Lisa prit le document et l’ouvrit à la page signalétique. Gessler eut un sourire triste. Tout était grave et triste chez cet homme : sa voix, sa figure, ses manières et sa mise.
— On s’est arrangé pour que le tampon morde un peu sur la photographie, expliqua-t-il.
Lisa contemplait l’image et quelque chose de vibrant chantait en elle.
— Elle date de cinq ans, soupira la jeune femme. Il a beaucoup changé ?
Gessler haussa les épaules.
— Tout le monde change en cinq ans !
— Mais lui ? insista Lisa.
— Je le vois trop souvent pour m’en rendre compte.
Elle referma le passeport à regret et le déposa dans la valise.
— Cinq ans de détention ; un homme comme Frank…
— Oui, ronchonna Paulo, il a dû griffer les murs, moi je vous le dis !
Gessler le regarda d’un air surpris.
— Toutes les fois que je l’ai vu il était calme, affirma l’Allemand.
— Les bombes aussi sont calmes avant d’exploser ! ricana Paulo.
Gessler se détourna pour consulter sa montre, mais malgré tout Lisa surprit son geste.
— Où sont-ils, maintenant ? demanda-t-elle.
2
Le gros fourgon cellulaire noir qui roulait à vive allure dans Stresemanstrasse ralentit pour aborder le carrefour. Comme si le passage du véhicule eût déclenché quelque savant mécanisme, les feux rouges s’engloutirent dans la pénombre pour laisser place aux feux verts et le fourgon reprit de la vitesse.
Le chauffeur était un gros type blond au visage rouge. Il chantonnait en conduisant. À ses côtés, un garde armé d’une mitraillette mâchonnait une allumette en regardant le sombre flot de la circulation. Soudain, les lampadaires municipaux s’allumèrent. Aussitôt, tous les automobilistes éclairèrent leurs phares. C’était automatique. Le chauffeur du fourgon en fit autant. En trois secondes, Stresemanstrasse passa du jour mourant à la nuit. Au ciel, pourtant, de grandes lueurs mauves s’attardaient, mais cette décision collective des hommes les avaient rendues brusquement négligeables.
La voiture décrivit un arc de cercle afin d’emprunter Budapesterstrasse ; puis elle obliqua résolument à droite pour foncer en direction de l’Elbe.

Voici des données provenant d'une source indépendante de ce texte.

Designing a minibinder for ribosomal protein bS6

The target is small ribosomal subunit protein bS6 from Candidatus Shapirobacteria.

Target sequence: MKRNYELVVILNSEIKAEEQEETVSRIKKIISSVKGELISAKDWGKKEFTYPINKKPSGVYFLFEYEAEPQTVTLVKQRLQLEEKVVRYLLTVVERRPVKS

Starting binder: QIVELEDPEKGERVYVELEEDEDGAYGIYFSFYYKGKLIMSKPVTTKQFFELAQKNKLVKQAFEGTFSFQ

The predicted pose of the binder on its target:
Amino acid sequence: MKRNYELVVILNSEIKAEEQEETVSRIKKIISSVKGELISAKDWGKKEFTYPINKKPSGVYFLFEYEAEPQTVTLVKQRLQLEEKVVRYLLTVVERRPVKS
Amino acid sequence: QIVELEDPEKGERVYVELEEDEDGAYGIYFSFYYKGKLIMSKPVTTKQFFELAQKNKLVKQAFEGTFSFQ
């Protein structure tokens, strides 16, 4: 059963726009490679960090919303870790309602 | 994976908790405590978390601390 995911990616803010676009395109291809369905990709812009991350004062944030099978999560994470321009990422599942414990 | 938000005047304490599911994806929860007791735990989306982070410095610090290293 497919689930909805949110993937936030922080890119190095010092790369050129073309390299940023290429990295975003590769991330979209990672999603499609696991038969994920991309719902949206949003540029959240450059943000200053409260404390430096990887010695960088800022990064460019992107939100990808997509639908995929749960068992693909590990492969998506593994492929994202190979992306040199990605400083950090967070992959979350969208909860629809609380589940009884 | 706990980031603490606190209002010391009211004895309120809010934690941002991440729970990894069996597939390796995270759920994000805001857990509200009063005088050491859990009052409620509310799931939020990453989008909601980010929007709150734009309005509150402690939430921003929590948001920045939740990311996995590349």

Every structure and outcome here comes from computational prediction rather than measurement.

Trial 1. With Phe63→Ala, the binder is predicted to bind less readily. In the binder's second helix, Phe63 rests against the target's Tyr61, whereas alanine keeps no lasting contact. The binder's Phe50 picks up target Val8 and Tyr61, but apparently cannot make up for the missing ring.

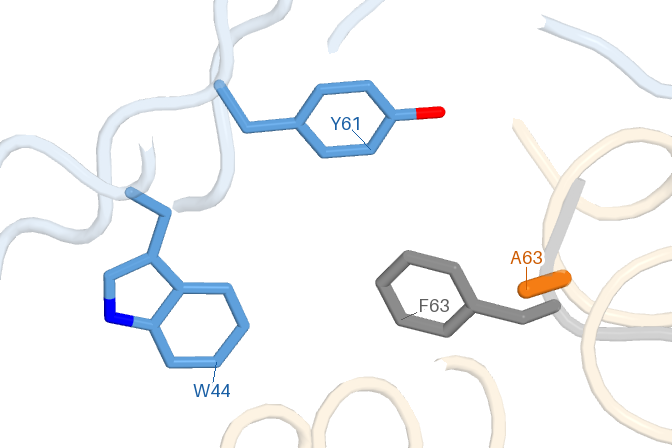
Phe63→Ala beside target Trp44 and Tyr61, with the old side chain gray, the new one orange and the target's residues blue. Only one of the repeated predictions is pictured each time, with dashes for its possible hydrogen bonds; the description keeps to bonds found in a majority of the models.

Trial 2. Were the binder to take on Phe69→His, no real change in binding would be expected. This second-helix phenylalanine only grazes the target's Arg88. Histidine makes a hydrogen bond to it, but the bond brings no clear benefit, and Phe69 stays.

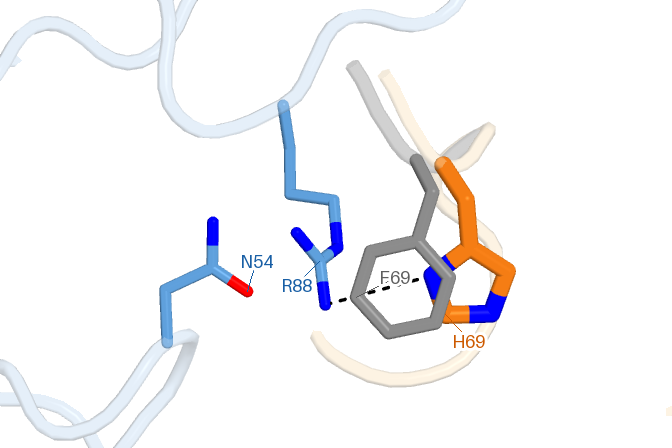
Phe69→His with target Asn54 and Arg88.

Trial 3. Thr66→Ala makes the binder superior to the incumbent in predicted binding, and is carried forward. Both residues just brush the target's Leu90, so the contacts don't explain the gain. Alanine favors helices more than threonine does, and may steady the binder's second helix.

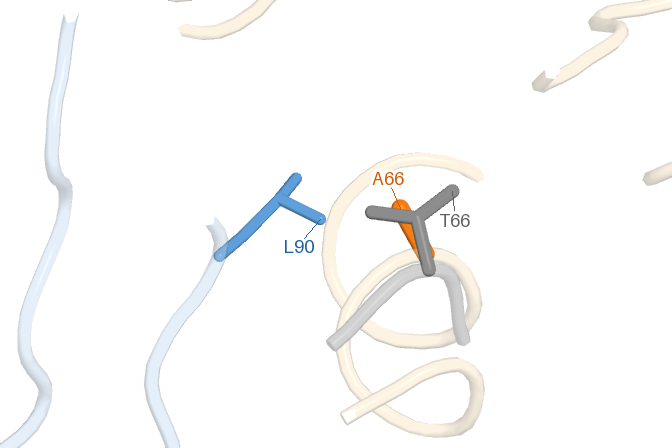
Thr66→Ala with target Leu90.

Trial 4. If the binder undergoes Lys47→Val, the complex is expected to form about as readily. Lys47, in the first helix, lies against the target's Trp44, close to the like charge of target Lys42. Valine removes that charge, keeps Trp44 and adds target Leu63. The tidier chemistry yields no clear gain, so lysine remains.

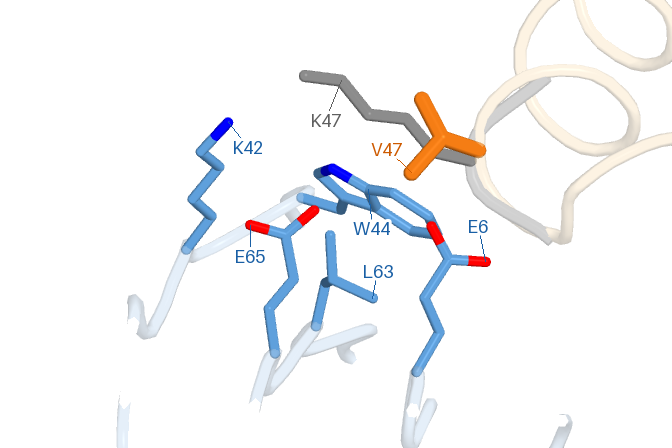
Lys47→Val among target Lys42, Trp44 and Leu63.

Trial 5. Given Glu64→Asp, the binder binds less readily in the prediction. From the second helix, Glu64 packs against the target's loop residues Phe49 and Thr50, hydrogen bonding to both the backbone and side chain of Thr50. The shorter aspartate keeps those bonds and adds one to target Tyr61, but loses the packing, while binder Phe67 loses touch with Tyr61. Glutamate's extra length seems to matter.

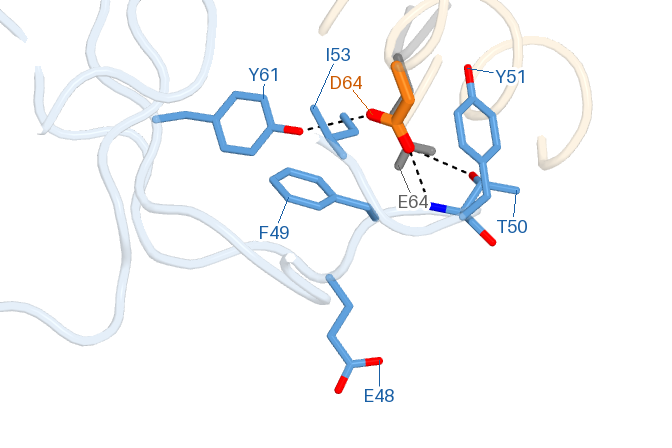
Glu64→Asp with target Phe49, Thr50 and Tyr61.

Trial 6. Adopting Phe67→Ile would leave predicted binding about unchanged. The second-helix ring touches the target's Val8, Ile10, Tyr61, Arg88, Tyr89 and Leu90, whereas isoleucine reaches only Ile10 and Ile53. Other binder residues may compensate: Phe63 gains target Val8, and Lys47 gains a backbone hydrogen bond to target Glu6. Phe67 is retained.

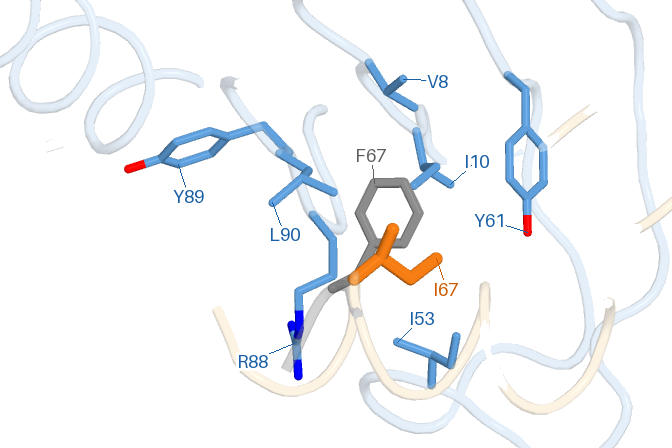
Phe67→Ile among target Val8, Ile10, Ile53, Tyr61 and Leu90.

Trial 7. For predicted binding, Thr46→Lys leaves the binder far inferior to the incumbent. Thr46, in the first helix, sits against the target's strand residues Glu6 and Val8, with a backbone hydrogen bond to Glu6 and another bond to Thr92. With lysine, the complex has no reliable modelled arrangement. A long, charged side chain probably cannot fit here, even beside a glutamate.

Comme elle arrivait en vue des bâtiments rococos signalant l’entrée de l’Elbtunnel, deux motards de la police qui attendaient devant Landungsbrücken mirent leurs machines en marche et rejoignirent le fourgon.
Leurs cirés noirs trempés de pluie luisaient à la lumière des lampes comme des carapaces d’insectes.